→ WHAT THIS TASK INVOLVES
This task calls for copying every line of the records that includes the word "gives".
────────────────────────────────────────
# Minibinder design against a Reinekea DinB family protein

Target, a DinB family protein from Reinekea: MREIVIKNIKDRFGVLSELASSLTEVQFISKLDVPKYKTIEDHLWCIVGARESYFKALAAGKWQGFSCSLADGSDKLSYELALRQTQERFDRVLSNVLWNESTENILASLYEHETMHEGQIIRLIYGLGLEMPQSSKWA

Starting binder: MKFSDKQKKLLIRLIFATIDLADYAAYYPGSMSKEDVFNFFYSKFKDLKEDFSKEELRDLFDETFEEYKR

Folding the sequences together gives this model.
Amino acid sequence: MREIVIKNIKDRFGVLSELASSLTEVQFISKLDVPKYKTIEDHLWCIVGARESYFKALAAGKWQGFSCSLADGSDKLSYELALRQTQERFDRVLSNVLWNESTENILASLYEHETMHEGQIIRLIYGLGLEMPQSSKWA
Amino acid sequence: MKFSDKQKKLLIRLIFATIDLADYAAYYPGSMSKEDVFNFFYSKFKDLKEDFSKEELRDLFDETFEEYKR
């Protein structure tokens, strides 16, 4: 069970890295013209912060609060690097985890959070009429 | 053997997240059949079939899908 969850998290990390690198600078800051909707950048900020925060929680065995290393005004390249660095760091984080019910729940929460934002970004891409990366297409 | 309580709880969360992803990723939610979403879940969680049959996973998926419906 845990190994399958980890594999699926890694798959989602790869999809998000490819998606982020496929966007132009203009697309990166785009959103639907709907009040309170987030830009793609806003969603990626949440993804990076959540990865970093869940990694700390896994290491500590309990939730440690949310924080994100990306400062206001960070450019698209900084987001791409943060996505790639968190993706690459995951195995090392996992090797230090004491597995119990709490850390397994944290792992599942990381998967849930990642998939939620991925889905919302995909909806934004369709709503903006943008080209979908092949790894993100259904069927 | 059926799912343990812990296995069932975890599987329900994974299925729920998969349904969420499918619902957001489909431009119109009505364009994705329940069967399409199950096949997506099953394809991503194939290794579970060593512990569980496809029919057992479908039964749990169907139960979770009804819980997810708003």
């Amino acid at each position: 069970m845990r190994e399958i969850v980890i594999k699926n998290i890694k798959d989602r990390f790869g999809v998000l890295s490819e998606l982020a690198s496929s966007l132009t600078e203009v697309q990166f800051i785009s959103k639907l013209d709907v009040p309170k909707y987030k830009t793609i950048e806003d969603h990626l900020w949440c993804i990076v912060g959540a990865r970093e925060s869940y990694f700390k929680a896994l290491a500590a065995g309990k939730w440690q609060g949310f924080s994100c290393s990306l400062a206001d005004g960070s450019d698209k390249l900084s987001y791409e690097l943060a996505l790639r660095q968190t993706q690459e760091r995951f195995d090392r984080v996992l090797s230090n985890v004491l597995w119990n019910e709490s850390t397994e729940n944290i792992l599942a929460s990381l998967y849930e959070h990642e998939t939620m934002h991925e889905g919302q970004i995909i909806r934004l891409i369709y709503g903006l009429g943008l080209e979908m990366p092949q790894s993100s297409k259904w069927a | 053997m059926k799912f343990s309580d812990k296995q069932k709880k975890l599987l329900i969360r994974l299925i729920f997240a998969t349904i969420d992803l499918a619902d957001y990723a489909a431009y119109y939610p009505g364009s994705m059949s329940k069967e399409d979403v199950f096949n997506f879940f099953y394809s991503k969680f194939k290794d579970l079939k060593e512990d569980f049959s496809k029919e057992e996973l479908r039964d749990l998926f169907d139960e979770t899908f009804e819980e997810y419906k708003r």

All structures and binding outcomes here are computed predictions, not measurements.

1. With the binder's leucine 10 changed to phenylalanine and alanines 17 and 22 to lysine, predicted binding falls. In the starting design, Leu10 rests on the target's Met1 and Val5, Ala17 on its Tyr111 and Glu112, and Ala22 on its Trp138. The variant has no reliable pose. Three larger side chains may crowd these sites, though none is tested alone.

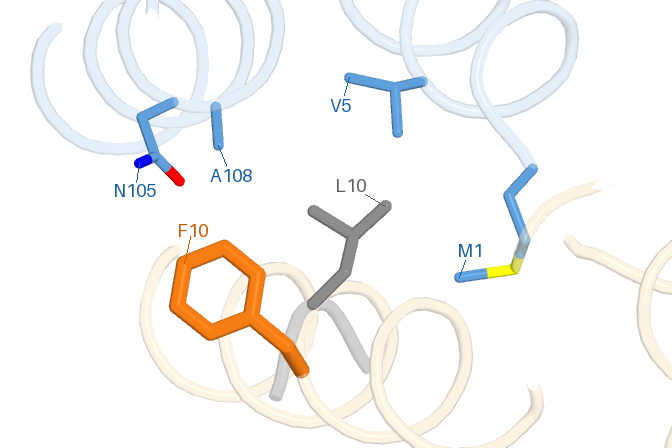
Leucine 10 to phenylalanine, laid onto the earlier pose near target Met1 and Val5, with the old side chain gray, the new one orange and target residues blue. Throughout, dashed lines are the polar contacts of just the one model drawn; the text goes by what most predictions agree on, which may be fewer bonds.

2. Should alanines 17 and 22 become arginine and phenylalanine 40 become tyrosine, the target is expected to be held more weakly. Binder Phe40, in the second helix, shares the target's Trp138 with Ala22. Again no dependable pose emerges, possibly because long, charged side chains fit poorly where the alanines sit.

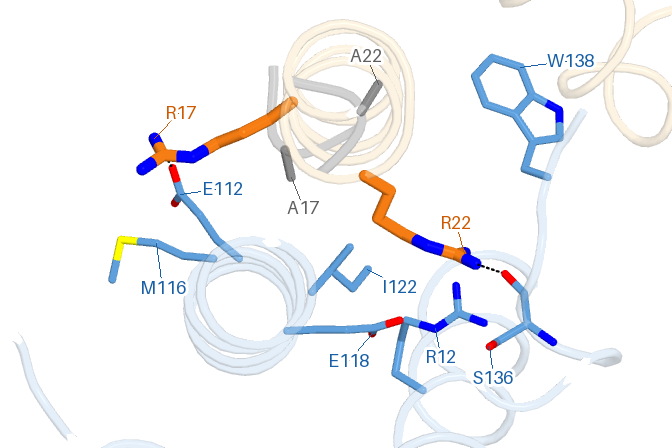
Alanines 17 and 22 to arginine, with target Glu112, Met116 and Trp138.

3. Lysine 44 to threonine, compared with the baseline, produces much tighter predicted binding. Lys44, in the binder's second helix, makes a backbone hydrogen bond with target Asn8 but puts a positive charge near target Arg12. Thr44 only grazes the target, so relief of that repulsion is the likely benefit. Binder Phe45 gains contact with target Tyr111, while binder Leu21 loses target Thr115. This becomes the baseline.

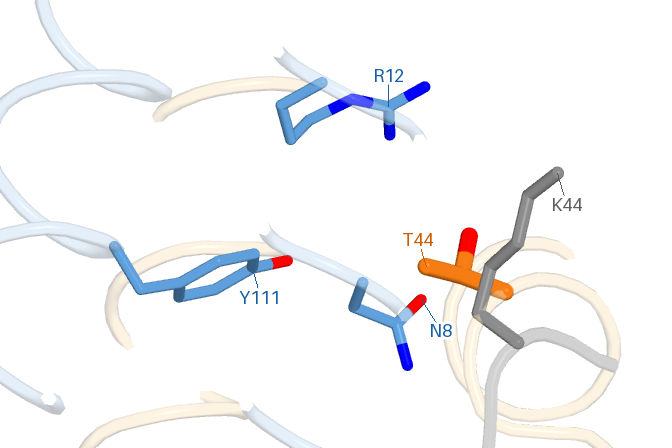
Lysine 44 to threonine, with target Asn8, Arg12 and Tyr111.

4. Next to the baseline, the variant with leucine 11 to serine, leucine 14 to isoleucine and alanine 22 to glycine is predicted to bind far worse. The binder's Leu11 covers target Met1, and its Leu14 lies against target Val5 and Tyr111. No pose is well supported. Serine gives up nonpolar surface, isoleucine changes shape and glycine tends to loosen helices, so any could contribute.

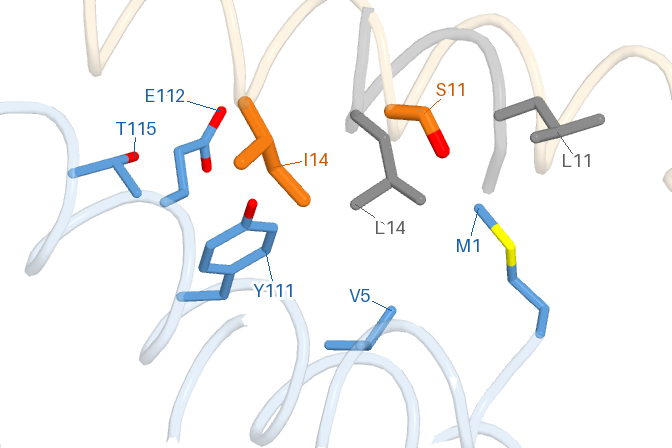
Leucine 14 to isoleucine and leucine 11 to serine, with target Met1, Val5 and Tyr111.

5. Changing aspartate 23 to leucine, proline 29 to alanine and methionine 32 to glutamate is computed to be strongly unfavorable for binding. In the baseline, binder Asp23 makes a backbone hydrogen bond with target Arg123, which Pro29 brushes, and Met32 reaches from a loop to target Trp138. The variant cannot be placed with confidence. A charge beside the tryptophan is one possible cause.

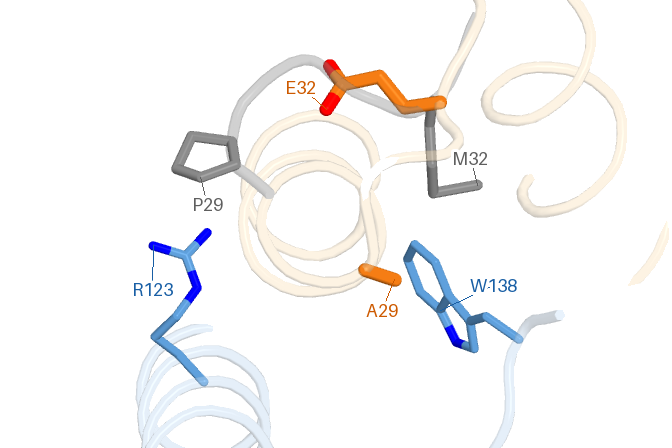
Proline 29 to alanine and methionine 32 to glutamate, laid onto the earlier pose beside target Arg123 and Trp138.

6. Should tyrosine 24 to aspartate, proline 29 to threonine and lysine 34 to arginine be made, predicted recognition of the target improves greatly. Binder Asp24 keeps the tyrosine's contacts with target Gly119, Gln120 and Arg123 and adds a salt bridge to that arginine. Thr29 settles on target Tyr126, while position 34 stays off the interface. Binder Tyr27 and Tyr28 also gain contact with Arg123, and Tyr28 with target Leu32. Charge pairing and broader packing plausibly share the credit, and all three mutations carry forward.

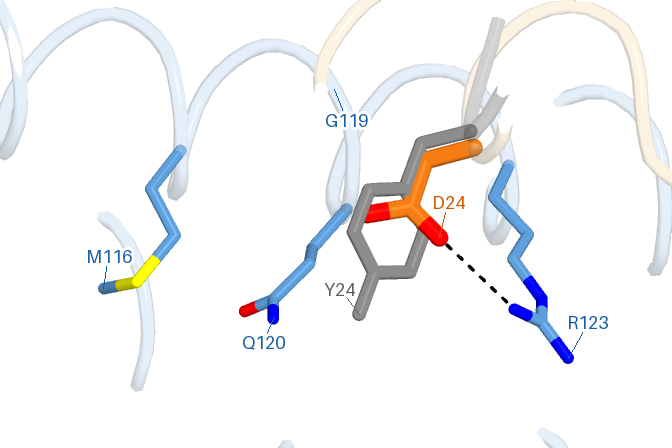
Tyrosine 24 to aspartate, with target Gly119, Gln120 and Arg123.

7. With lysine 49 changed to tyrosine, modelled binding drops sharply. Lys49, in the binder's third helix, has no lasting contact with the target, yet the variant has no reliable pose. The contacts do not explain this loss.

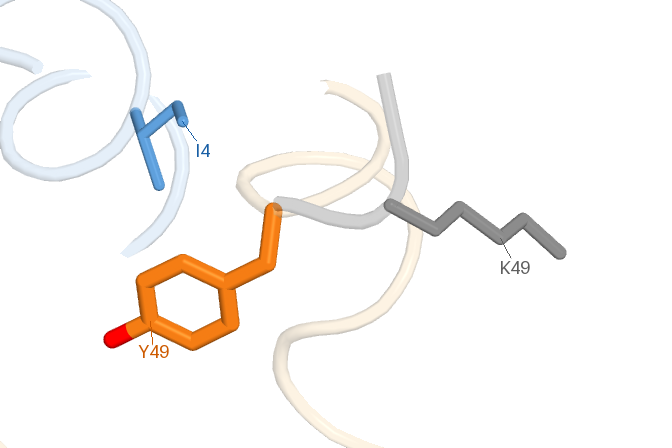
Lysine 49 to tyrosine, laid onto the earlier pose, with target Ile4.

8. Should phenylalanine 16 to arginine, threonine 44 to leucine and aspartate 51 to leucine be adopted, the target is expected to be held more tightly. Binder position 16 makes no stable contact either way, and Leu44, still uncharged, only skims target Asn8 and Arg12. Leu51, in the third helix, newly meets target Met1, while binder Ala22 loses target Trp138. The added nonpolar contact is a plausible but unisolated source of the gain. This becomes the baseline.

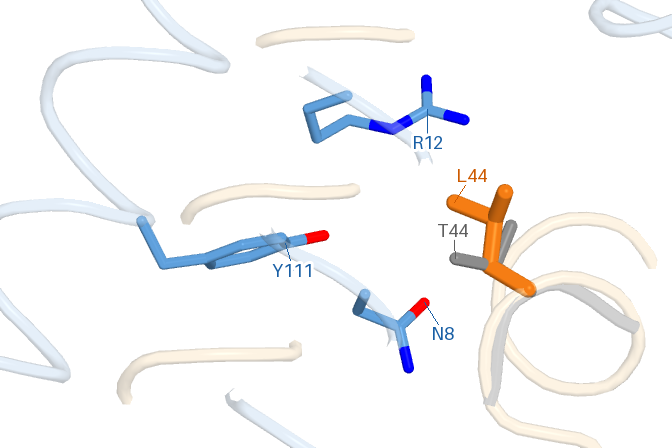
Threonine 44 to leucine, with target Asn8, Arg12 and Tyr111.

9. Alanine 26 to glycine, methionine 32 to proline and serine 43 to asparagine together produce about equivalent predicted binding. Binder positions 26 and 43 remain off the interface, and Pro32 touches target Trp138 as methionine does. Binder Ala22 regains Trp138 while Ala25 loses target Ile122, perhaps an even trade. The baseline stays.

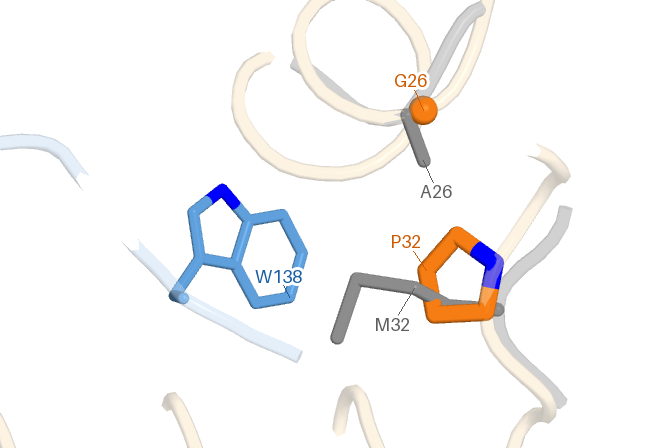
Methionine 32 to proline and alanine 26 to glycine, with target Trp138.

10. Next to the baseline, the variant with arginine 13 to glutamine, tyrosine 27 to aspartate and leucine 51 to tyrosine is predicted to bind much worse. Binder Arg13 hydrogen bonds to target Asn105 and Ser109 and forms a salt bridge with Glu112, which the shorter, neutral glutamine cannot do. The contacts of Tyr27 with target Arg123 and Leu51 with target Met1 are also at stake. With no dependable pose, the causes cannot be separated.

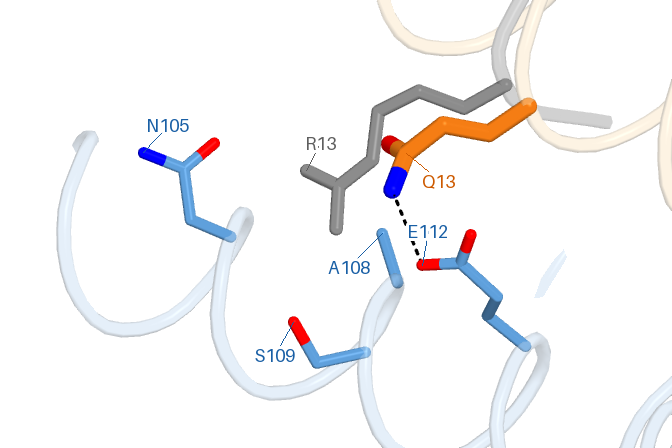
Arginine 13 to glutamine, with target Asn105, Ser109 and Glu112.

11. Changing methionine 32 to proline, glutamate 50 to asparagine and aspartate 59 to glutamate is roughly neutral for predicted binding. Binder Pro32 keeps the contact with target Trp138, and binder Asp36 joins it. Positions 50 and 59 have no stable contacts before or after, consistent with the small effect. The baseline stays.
────────────────────────────────────────
→ WRITTEN SOLUTION
Folding the sequences together gives this model.
4. Next to the baseline, the variant with leucine 11 to serine, leucine 14 to isoleucine and alanine 22 to glycine is predicted to bind far worse. The binder's Leu11 covers target Met1, and its Leu14 lies against target Val5 and Tyr111. No pose is well supported. Serine gives up nonpolar surface, isoleucine changes shape and glycine tends to loosen helices, so any could contribute.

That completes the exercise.